ARMED AND UNARMED IN AMERICA

by Carol Nahra

Two British documentaries airing this week provide nuanced and balanced glimpses of a frightened American psyche. In Unarmed Black Male, screening on BBC Two’s This World strand on Wednesday, James Jones takes a 360° approach to telling the story of the trial of Stephen Rankin, a policeman accused of murdering a black teenager. The following night Channel 4’s Cutting Edge strand airs The Gun Shop, where director John Douglas brings a mini fixed rig to an American gun store. (The films are part of a noticeable uptick in British television programmes examining all things American in the run up to the November 9 election, which continues to grip and horrify Europe). I spoke to both directors as they were putting the finishing touches on their films.
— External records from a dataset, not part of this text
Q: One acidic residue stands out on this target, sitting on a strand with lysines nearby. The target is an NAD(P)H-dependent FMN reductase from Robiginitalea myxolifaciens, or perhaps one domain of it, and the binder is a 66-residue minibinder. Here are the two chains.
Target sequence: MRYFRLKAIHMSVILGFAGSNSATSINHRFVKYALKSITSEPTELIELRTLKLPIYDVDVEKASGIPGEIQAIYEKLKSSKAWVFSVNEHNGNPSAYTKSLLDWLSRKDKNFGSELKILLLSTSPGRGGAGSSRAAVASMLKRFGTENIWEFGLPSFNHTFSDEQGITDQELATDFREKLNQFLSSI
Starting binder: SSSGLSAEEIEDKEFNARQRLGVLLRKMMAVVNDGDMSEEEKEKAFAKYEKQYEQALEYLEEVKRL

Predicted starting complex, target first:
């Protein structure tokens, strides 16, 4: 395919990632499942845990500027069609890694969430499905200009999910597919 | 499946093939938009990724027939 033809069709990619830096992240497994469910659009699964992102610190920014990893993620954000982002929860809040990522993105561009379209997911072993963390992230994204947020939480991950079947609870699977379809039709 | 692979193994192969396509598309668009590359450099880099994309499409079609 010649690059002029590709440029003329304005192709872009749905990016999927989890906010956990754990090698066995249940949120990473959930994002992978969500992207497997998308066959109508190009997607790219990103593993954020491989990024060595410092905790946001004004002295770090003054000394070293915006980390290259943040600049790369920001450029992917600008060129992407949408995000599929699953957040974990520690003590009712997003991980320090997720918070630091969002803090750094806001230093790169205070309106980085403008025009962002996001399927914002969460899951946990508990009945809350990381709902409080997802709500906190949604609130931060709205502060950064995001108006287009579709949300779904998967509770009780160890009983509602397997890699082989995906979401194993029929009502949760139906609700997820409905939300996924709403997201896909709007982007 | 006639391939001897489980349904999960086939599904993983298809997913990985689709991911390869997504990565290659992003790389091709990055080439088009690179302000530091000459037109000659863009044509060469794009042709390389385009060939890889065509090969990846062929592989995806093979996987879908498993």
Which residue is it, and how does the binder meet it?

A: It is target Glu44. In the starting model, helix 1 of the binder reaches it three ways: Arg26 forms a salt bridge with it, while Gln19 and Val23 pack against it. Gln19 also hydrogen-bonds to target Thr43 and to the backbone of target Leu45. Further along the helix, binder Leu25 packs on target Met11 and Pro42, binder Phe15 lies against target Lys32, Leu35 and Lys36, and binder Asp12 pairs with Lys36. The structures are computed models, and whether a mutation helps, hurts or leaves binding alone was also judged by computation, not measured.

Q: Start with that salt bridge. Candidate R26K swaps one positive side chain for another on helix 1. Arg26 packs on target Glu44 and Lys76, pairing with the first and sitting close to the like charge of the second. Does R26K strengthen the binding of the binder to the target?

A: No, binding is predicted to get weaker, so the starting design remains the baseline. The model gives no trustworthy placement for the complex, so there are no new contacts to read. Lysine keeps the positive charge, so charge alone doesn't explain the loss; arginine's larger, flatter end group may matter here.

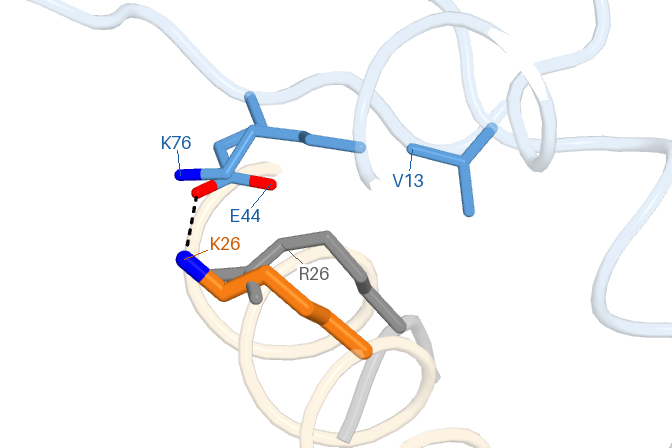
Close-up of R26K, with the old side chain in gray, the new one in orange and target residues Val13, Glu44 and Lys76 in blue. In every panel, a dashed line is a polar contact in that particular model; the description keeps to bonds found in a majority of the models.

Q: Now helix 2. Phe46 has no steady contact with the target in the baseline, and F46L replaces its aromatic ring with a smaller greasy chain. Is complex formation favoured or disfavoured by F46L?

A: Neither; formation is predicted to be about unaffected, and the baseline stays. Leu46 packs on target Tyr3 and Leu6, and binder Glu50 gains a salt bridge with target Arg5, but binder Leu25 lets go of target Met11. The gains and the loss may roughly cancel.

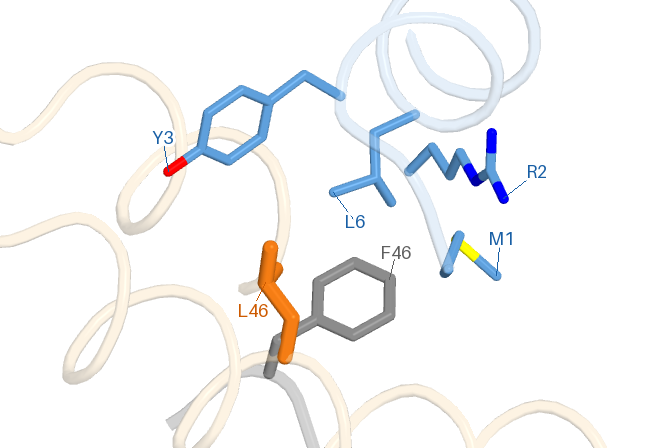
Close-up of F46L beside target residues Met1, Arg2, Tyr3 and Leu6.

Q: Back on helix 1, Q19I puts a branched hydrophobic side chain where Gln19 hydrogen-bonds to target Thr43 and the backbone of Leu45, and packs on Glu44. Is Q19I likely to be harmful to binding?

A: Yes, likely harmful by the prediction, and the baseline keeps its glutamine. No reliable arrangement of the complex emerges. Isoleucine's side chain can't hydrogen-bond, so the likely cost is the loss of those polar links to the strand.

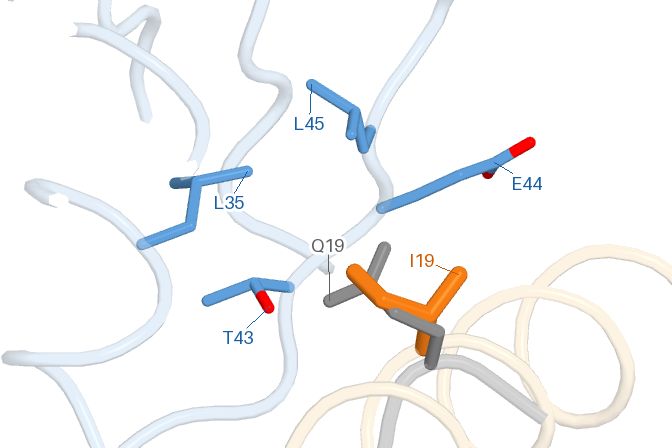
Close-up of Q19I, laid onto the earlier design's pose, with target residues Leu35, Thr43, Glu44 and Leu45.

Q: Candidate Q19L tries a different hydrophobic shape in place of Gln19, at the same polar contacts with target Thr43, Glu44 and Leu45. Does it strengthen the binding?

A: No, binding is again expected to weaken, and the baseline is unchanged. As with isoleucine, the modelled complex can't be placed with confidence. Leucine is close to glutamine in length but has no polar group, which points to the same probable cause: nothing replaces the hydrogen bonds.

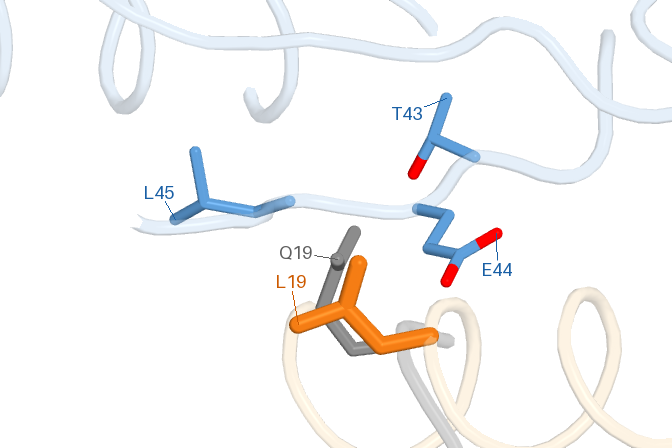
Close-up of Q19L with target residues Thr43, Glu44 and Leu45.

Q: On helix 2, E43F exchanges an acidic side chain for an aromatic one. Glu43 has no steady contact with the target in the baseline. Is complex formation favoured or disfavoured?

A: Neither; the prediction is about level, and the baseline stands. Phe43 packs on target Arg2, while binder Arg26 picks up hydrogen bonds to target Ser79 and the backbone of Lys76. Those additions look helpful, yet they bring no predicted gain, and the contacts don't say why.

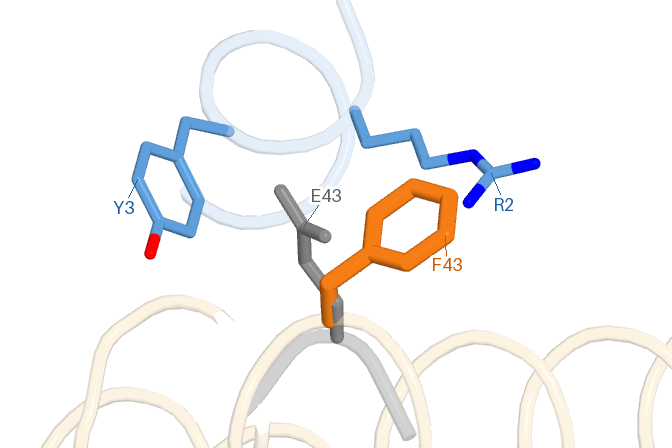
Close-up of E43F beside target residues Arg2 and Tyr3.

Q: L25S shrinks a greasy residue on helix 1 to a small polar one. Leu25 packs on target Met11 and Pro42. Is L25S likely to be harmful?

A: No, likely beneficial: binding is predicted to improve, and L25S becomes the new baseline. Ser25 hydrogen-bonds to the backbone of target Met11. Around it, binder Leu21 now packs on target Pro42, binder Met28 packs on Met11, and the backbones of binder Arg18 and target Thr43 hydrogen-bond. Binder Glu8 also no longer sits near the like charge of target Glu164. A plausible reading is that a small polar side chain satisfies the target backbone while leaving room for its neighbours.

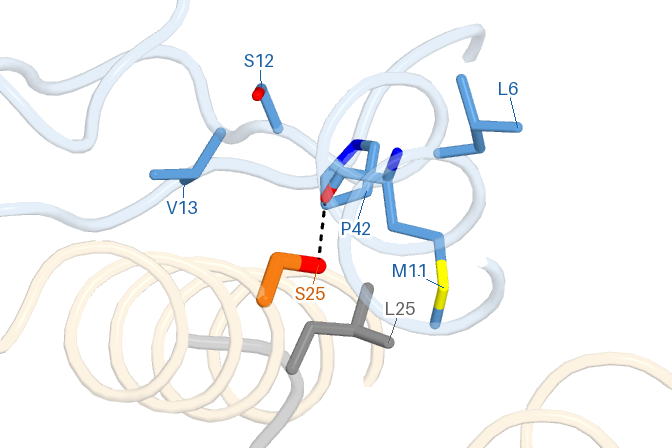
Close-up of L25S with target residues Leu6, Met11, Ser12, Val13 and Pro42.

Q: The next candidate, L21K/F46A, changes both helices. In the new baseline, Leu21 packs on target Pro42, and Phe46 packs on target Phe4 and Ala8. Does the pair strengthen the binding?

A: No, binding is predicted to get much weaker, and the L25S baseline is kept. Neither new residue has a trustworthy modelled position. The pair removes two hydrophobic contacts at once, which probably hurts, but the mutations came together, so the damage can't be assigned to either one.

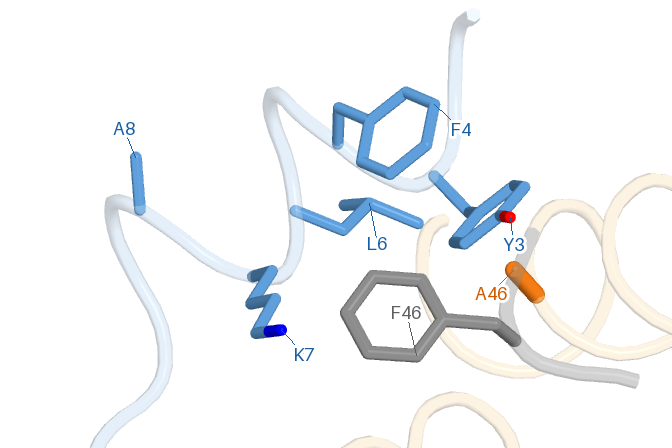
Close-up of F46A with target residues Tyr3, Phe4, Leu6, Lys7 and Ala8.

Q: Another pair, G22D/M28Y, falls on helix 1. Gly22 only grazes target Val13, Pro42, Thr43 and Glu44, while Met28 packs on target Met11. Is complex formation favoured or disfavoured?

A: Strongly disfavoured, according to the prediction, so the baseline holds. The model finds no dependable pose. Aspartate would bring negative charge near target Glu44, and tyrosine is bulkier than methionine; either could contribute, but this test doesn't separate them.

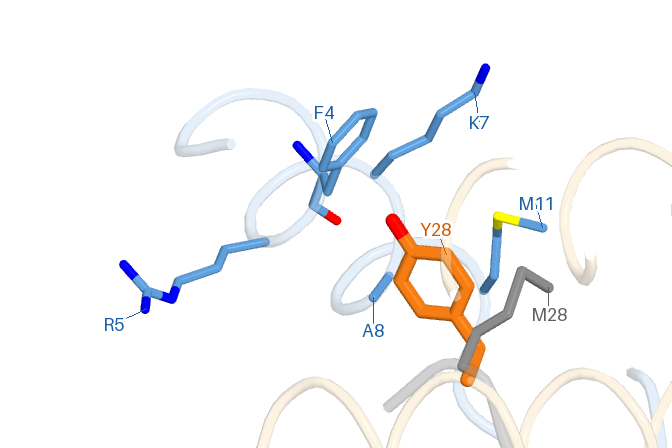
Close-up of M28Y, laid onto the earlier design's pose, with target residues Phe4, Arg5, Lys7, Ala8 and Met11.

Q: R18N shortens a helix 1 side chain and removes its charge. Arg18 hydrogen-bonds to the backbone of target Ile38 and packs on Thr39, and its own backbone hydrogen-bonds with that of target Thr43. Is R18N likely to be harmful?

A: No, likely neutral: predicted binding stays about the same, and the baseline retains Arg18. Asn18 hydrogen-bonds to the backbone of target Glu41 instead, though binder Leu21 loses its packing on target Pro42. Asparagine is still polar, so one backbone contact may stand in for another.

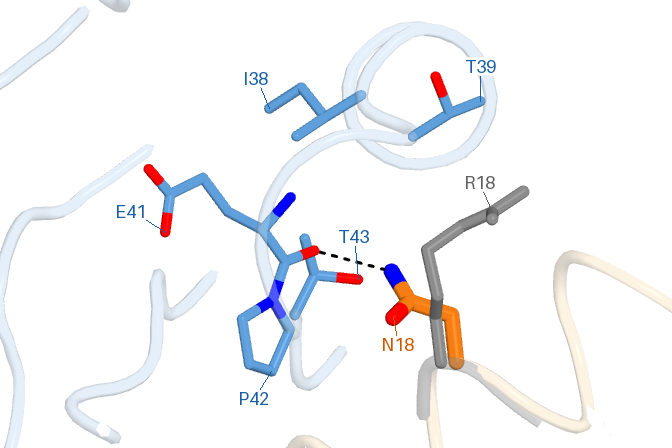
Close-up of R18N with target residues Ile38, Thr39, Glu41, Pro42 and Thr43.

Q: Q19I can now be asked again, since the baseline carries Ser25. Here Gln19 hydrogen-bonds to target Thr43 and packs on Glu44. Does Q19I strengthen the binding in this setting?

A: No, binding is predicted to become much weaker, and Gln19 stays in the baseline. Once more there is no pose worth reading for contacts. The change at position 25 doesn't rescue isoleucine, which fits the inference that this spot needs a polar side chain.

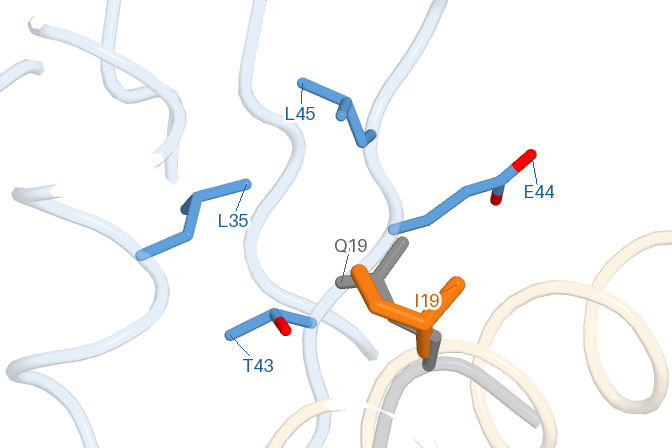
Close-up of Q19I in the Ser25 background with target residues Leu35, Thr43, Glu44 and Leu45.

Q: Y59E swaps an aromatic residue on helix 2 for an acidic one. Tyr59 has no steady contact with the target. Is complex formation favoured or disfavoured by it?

For Jones, his focus on the Portsmouth Virginia shooting stemmed from his interest in the growth of police shootings in America documented by citizens. He was thinking of approaching it in a similar way to films he made in both North Korea and Saudi Arabia, where he employed an abundance of both curated and collected footage by ordinary people caught up in extraordinary situations. “I wanted to make a film about how technology is changing awareness of American police shootings,” he says.“In the past the police statement has been taken as gospel truth. So there was the idea that people being able to film it on mobile phones was transforming our perception of this issue.” Whilst scouting such stories, Jones came across details of William Chapman’s murder via the Guardian’s acclaimed interactive journalism project The Counted. In a brief early morning encounter outside a Walmart store in Virginia, police officer Rankin had shot and killed Chapman at close range. Extraordinarily enough in the US, Rankin was actually going on trial in the summer for first degree murder. Like many American trials, it would be filmed. Jones had his story.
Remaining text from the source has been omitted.